Kaohsiung Veterans General Hospital, Kaohsiung, Taiwan; Department of Chemical Engineering and Institute of Biotechnology and Chemical Engineering, I-Shou University, Kaohsiung, Taiwan; School of Medicine, National Yang-Ming University, Taiwan; School of Nursing, Fooyin University, Kaohsiung, Taiwan.
J Microbiol Immunol Infect. 2019 Dec;52(6):947-955. doi: 10.1016/j.jmii.2019.03.005. Epub 2019 Mar 29.
Extraintestinal pathogenic Escherichia coli (ExPEC) strains hold the responsibility for the majority of E. coli infections. Numerous extraintestinal virulence factors (VFs) were possessed by ExPEC which are involved in the pathogenesis of infection. However, the effect of comorbidities or infection syndrome in the association of VFs and mortality remains inconclusive.

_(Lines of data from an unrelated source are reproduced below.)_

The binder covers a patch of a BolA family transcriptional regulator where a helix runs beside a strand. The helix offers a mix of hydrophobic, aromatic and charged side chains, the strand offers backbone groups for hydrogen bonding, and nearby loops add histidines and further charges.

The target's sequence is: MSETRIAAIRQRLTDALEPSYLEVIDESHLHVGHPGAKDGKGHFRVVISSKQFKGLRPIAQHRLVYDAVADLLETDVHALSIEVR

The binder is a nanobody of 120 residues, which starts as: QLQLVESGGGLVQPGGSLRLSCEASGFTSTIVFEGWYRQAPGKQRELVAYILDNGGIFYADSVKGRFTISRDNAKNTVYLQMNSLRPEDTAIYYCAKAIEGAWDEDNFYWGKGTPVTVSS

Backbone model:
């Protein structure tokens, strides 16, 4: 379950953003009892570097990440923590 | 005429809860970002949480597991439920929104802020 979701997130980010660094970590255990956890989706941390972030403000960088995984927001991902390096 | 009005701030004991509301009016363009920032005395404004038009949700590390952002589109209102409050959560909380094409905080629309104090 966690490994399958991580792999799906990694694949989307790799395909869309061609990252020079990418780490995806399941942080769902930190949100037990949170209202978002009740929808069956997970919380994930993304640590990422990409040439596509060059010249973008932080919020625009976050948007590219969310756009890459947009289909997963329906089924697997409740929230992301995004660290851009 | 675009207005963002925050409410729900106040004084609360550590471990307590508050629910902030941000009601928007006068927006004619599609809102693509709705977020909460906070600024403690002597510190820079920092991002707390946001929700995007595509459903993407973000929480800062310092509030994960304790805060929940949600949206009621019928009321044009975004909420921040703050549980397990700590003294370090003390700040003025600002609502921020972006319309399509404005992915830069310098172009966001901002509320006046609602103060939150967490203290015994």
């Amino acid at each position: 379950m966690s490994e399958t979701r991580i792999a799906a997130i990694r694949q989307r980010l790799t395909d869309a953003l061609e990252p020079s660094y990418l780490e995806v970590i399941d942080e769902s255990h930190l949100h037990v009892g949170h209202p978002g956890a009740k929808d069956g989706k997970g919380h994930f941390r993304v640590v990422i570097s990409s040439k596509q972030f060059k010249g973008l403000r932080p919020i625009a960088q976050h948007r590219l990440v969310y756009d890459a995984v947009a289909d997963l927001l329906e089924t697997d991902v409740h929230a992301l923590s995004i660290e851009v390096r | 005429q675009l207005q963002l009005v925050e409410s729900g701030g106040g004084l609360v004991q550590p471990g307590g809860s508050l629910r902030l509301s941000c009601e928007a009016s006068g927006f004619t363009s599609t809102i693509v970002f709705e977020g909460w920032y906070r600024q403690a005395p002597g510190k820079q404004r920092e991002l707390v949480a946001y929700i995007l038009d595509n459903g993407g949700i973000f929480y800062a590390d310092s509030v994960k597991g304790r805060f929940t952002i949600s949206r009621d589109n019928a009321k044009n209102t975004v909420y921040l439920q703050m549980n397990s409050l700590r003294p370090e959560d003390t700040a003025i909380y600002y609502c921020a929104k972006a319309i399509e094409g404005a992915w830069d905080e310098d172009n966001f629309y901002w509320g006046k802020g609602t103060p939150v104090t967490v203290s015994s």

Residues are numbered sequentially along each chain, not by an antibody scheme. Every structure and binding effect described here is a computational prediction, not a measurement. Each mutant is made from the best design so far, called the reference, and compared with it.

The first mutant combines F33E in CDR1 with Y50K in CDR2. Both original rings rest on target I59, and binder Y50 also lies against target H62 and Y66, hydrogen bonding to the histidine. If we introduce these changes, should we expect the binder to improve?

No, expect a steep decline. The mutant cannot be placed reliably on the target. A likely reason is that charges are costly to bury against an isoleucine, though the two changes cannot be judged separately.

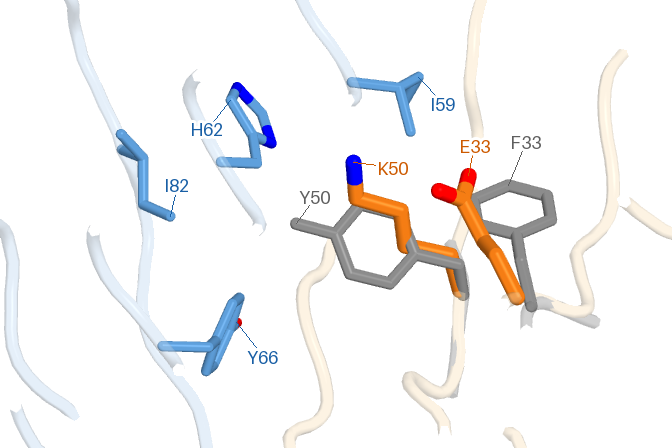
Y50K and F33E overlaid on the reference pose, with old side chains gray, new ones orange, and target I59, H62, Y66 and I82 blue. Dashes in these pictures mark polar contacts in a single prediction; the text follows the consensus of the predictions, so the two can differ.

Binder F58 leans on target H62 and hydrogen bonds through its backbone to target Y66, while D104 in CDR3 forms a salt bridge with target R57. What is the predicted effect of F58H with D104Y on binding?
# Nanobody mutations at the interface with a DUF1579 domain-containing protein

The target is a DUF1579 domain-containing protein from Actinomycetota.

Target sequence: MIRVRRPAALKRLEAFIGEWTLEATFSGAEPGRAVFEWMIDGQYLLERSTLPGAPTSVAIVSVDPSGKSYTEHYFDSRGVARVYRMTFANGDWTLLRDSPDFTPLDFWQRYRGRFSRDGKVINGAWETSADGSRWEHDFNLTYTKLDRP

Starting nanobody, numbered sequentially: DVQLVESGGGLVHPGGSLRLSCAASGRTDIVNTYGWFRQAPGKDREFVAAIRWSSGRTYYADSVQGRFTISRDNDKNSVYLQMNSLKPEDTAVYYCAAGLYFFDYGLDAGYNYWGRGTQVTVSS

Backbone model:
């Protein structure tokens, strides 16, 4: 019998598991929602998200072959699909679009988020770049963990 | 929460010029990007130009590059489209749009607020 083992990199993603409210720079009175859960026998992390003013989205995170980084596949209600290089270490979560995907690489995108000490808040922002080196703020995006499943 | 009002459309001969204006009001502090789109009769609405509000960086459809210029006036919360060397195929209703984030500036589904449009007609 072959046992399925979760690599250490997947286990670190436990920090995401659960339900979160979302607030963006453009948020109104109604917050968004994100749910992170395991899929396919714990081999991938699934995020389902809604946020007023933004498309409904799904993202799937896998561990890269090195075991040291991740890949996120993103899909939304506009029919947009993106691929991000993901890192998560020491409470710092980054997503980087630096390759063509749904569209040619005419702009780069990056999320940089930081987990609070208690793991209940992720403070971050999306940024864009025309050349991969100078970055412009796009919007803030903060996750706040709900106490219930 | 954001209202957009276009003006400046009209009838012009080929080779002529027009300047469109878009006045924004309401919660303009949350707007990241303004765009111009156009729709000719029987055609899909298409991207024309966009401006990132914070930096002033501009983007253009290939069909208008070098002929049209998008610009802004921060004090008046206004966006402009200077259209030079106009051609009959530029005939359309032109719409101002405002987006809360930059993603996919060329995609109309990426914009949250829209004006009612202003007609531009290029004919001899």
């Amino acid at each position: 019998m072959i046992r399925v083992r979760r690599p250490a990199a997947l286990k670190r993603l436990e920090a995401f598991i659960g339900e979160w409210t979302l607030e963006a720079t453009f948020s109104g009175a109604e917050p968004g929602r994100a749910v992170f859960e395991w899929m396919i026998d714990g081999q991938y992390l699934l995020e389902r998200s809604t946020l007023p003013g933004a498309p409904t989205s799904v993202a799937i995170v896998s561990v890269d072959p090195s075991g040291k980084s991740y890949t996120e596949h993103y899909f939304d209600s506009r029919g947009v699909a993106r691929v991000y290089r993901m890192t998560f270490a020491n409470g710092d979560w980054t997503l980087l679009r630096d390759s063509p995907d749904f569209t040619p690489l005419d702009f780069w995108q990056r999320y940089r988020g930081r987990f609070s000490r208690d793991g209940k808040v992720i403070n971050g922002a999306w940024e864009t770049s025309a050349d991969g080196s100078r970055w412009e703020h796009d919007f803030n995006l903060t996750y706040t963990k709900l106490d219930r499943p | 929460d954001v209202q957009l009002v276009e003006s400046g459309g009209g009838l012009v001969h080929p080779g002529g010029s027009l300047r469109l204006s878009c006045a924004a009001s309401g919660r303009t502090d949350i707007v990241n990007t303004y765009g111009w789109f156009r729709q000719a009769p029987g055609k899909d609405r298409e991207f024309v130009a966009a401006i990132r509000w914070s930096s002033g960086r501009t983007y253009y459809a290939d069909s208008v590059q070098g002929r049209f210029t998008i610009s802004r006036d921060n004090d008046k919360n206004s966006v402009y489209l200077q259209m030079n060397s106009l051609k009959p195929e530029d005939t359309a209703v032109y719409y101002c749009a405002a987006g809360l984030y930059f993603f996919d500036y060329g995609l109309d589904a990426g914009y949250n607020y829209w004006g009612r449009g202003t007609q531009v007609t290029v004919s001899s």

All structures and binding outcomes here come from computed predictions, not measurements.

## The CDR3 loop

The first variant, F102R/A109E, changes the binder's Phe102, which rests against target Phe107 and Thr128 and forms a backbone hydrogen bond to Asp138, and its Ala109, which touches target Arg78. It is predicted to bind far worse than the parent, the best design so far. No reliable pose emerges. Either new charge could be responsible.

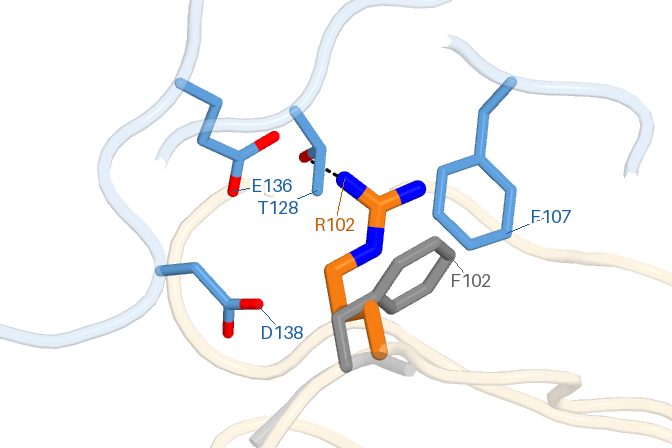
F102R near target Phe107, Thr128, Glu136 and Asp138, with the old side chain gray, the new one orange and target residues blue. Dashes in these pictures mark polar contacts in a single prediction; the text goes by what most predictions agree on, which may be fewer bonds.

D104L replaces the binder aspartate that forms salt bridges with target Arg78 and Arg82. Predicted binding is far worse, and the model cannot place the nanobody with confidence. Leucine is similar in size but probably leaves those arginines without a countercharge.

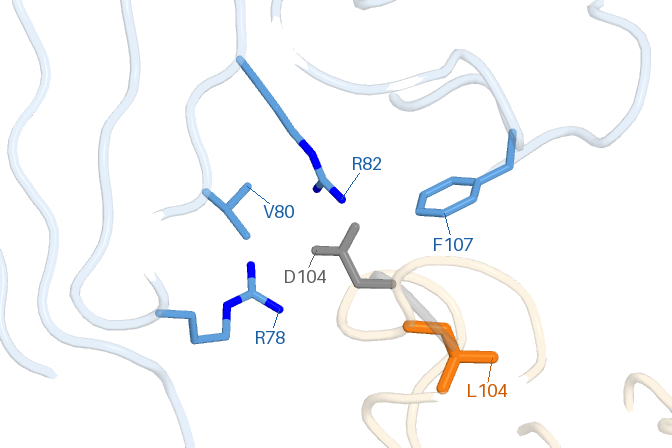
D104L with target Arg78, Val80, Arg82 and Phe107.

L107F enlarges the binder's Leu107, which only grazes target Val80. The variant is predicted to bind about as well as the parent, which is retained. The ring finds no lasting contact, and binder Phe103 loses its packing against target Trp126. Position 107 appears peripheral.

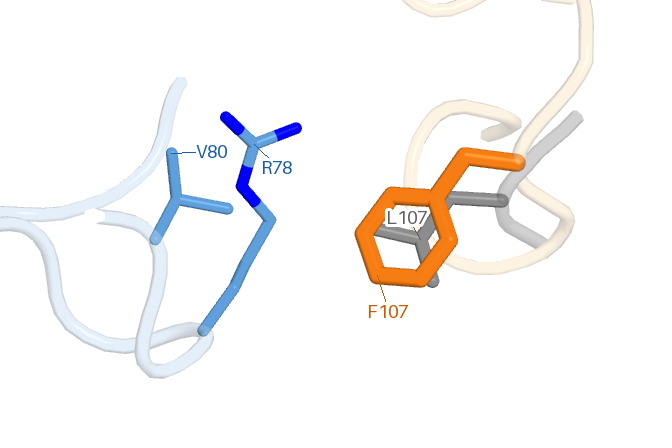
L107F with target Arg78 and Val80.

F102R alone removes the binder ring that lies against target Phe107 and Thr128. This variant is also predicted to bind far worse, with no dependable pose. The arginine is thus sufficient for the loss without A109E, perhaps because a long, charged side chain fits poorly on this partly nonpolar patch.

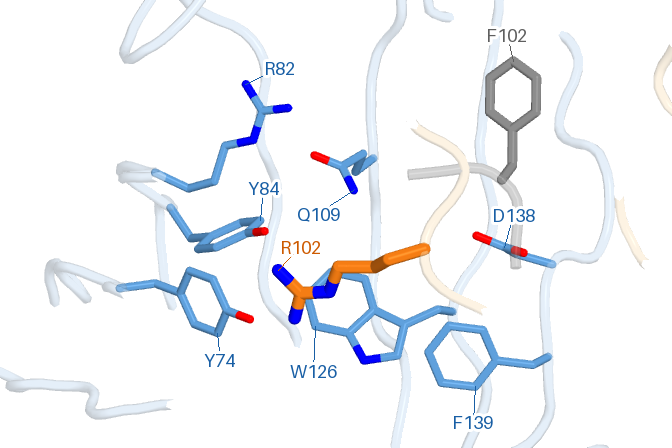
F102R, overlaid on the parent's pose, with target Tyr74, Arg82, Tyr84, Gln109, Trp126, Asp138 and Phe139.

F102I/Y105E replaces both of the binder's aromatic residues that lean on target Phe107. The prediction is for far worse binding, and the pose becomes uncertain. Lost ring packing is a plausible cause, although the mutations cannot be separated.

This study addressed whether specific sequence type (ST) and VFs of extended-spectrum beta-lactamase-producing E. coli (ESBL-EC) are associated with different outcomes in patients with bloodstream infection. 121 adults from southern Taiwan with ESBL-EC bloodstream infections were enrolled during a 6-year period. Demographic data, including infection syndromes, underlying disease and outcomes, were collected. The virulence factors in isolates were analyzed by PCR and multilocus sequence typing analyses were also performed.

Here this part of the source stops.